Was het niet beter geweest om meteen transparant te zijn en Play it again Sam! meteen te informeren ?

Neen, er was inderdaad een exclusief contract getekend met [Pias], maar Renaat beïnvloedde mij : “Trek je dat niet aan, we gebruiken een pseudoniem. Maar de reactie van Kenny van [Pias] was : “Als jij daar zo’n dikke ‘tube’ hebt met Fatal Error, dan zullen wij als antwoord op Fatal Error een Tragic Error uitbrengen. Zowel bij Fatal Error als Tragic Error werd er gedronken tijdens de opnamesessies. Ik vroeg bvb. tijdens de opnames van Tanzen aan mijn toenmalige echtgenote: “Kan je mij wat Bacardi-cola’s uitschenken?” Het verschil was: Tanzen werd bij mij thuis gemaakt. Er was nog geen 2-track bandopnemer in mijn homestudiootje. Jo Bogaert had er wel een. We hebben aan Jo gevraagd of hij met zijn taperecorder Tanzen kon komen opnemen. Jo kwam en we hebben daar een feestje gebouwd op Bacardi-cola. De volgende dag ben ik bij Jo gegaan en we hebben daar die band in stukken geknipt, zodat we aan vijf minuten kwamen. Vijfentwintig minuten weggegooid. Knippen en plakken.

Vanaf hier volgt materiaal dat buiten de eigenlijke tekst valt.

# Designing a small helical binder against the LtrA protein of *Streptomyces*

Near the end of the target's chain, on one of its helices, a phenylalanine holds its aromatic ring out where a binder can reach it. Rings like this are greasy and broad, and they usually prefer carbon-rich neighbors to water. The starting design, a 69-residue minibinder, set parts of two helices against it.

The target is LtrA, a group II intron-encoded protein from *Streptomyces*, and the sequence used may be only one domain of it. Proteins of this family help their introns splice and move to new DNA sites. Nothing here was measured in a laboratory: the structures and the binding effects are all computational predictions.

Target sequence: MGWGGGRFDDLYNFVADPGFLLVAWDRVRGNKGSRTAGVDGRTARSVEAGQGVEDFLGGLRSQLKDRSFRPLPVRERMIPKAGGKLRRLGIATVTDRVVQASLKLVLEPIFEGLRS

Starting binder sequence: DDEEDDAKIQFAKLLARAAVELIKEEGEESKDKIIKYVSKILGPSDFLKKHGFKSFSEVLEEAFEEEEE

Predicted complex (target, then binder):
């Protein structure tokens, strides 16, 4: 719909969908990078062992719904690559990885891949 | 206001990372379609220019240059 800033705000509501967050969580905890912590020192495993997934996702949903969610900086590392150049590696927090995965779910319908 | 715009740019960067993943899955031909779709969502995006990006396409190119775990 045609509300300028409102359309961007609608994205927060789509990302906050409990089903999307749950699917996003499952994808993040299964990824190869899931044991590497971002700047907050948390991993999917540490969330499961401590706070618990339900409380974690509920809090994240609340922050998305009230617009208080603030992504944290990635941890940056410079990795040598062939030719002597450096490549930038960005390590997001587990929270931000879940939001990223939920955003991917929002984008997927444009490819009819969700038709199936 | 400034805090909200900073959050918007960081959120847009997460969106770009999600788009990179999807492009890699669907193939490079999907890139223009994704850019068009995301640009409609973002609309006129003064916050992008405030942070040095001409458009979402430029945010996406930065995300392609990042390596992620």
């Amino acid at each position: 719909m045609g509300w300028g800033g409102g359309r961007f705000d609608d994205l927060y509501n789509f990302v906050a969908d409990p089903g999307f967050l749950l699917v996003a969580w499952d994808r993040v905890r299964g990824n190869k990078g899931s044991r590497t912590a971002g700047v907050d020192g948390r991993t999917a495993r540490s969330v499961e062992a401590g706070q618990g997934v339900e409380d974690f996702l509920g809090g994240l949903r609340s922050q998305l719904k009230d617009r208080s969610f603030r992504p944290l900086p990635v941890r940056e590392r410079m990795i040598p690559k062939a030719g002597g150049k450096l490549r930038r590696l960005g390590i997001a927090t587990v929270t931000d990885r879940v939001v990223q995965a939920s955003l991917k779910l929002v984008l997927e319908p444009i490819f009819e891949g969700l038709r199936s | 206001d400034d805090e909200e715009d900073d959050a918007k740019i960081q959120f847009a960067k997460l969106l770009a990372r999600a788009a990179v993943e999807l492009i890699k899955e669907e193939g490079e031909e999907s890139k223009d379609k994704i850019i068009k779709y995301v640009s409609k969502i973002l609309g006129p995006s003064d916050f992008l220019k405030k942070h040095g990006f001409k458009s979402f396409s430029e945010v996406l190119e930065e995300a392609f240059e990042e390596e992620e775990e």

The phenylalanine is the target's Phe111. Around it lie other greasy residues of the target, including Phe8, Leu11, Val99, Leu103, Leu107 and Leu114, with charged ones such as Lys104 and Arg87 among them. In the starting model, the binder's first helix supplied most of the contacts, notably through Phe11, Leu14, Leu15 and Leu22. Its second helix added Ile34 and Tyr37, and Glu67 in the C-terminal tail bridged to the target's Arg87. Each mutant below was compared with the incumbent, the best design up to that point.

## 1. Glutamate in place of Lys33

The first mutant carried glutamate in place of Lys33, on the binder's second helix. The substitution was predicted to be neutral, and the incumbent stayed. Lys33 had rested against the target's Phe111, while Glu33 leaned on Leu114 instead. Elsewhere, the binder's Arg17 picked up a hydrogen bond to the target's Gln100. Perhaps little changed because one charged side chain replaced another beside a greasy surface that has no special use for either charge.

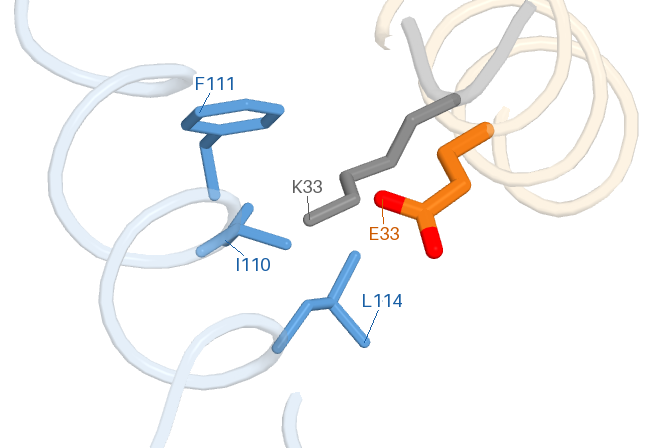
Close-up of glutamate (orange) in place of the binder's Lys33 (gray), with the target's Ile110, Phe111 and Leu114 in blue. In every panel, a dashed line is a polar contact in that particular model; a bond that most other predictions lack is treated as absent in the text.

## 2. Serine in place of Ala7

Letterlijk knippen en plakken met een schaar ? 

Echt snijden met het mesje, ja. En toen bracht [Pias] dat uit: Tanzen was nog een grotere bom. Wie was tevreden ? [Pias] ! Wie was niet tevreden? R&S. Met als gevolg dat er in 25 jaar geen opvolger is gemaakt voor of door Fatal Error. 
Drie jaar geleden is Tragic Error herbegonnen met het opnemen en publiceren van nieuwe nummers met Comeback Scumbag als een van de recentste. Tragic Error is bekender in Amerika dan in eigen land. In Duitsland heeft Tanzen ook in de top 50 gestaan. Het was een heel grote clubhit. Maar een radiohit is het nooit geworden in Europa. Het blijft een home-recording. Als je goed luistert, hoor je natuurlijk de kleine gebreken. Maar de ambiance is natuurlijk overvloedig aanwezig.  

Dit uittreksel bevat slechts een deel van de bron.